Assignment>
Search the material below for the string "against" and list each line that holds it.

(Beginning of Supplied information)

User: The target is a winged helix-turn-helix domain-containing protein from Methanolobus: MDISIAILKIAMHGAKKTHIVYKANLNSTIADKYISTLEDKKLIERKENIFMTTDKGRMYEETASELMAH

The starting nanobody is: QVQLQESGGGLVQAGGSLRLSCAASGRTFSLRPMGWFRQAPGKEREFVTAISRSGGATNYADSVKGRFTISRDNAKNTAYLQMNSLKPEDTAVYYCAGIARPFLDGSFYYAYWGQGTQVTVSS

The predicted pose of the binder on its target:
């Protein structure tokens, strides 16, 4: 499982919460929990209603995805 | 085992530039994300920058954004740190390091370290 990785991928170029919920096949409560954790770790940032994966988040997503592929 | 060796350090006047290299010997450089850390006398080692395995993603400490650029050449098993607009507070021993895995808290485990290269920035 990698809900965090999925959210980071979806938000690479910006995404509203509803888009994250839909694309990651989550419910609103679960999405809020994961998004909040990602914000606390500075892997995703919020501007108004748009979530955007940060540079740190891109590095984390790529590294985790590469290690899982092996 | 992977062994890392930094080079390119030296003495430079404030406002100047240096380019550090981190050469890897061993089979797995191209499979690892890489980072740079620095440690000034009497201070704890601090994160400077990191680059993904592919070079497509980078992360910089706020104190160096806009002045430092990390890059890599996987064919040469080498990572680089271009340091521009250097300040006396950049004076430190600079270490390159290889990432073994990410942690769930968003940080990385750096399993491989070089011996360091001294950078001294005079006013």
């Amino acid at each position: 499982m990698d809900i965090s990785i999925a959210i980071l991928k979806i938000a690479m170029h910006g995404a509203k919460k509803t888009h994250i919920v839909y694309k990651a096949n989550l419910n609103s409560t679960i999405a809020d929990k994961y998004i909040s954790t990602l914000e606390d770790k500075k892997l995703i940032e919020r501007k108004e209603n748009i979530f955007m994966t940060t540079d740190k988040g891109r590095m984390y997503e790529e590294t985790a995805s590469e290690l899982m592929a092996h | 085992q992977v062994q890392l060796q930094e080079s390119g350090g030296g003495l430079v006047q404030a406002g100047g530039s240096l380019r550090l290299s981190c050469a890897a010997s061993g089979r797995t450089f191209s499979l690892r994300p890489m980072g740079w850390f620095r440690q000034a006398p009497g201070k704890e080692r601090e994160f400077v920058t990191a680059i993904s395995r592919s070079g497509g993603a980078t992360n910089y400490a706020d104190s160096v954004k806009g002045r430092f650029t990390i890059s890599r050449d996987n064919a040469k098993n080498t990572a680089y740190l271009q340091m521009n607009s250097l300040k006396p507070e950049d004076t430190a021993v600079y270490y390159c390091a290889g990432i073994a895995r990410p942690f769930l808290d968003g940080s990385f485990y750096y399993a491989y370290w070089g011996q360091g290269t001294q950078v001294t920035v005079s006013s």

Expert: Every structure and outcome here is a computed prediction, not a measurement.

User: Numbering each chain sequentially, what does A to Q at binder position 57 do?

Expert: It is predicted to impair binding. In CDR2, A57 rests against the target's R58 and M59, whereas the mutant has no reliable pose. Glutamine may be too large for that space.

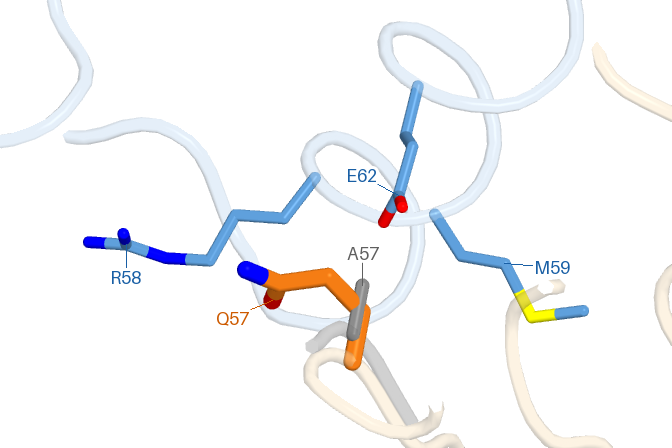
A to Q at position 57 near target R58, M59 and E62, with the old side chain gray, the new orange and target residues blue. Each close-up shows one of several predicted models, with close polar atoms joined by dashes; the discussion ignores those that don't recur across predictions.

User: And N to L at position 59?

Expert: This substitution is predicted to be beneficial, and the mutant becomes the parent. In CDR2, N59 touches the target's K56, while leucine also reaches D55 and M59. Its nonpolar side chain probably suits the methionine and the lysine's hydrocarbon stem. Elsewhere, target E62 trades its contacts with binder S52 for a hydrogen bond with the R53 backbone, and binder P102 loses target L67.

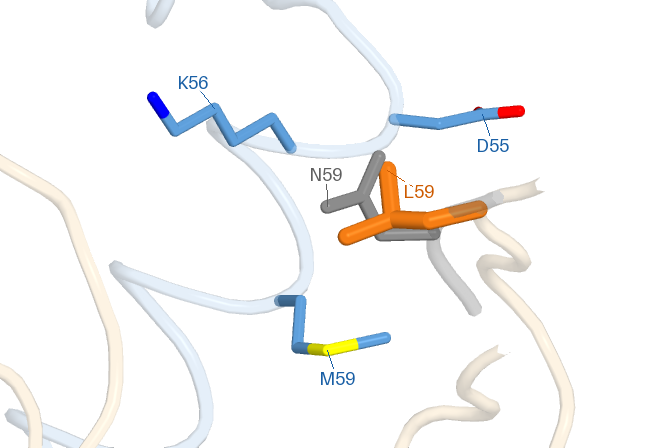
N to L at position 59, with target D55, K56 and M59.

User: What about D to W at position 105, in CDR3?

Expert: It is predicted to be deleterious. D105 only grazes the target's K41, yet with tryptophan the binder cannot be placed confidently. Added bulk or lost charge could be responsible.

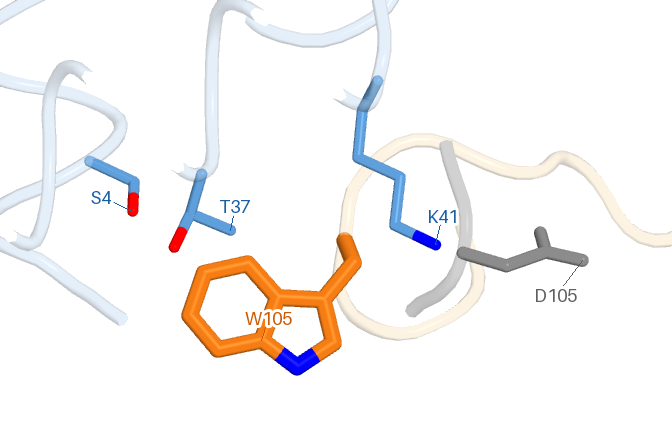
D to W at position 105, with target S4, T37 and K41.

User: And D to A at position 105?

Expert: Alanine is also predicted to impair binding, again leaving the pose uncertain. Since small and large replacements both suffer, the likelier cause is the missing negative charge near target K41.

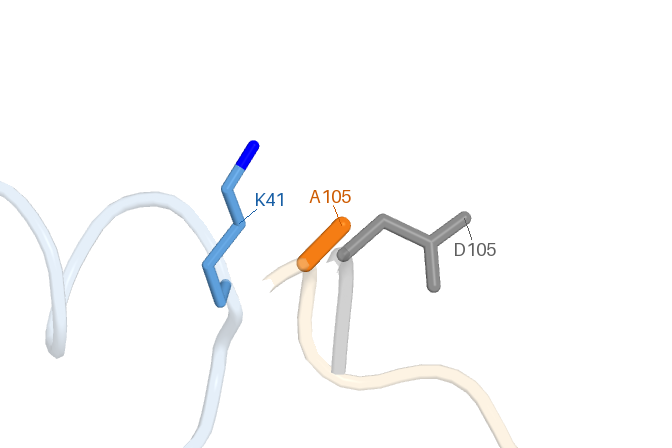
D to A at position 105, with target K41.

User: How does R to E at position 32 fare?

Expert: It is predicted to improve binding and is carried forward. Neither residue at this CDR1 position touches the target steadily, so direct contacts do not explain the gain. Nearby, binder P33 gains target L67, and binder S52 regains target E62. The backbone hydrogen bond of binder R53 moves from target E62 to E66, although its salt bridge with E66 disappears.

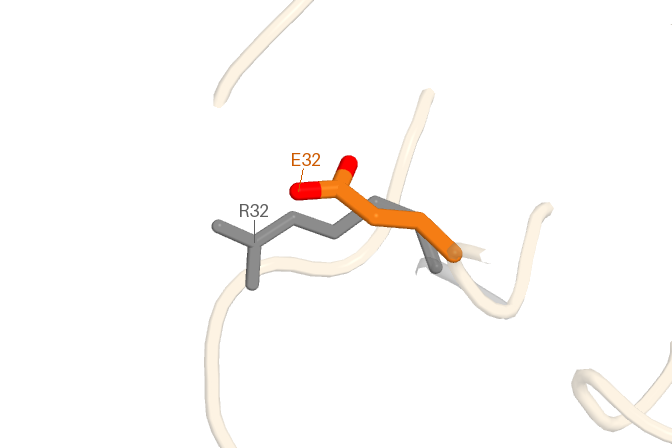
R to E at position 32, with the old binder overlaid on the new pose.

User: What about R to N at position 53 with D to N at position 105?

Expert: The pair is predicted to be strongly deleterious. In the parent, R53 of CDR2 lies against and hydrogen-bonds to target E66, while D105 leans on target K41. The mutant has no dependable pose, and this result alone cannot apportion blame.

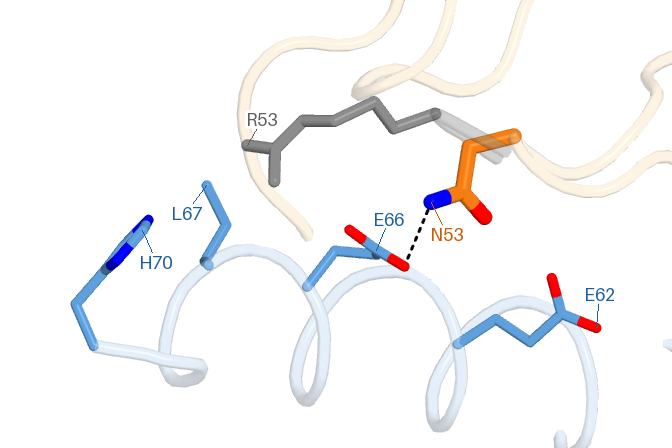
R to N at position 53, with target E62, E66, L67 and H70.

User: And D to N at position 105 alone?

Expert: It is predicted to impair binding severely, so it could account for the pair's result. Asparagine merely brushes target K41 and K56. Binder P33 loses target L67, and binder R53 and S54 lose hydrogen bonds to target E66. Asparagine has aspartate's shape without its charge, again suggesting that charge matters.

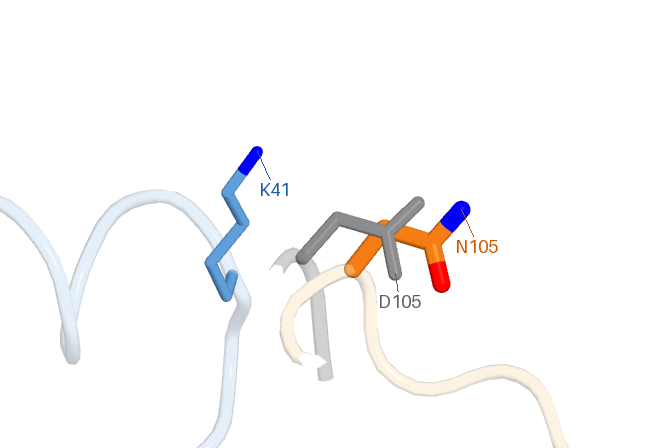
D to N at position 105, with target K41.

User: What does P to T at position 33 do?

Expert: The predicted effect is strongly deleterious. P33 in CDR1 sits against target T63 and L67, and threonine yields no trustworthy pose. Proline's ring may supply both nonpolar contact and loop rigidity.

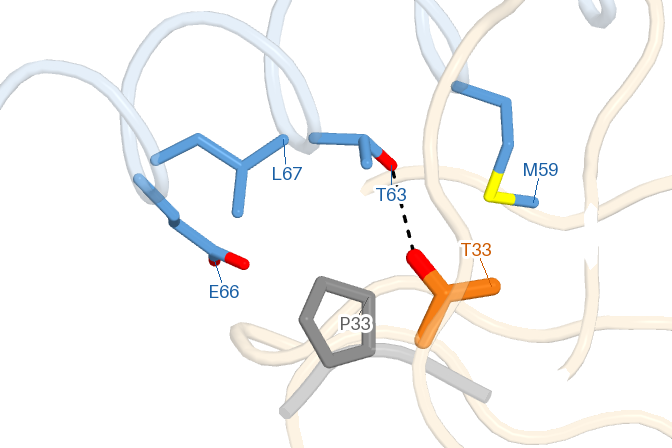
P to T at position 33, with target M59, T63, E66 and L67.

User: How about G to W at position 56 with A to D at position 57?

(End of Supplied information)

Output for this exercise>
Expert: It is predicted to impair binding. In CDR2, A57 rests against the target's R58 and M59, whereas the mutant has no reliable pose. Glutamine may be too large for that space.
Expert: The pair is predicted to be strongly deleterious. In the parent, R53 of CDR2 lies against and hydrogen-bonds to target E66, while D105 leans on target K41. The mutant has no dependable pose, and this result alone cannot apportion blame.
Expert: The predicted effect is strongly deleterious. P33 in CDR1 sits against target T63 and L67, and threonine yields no trustworthy pose. Proline's ring may supply both nonpolar contact and loop rigidity.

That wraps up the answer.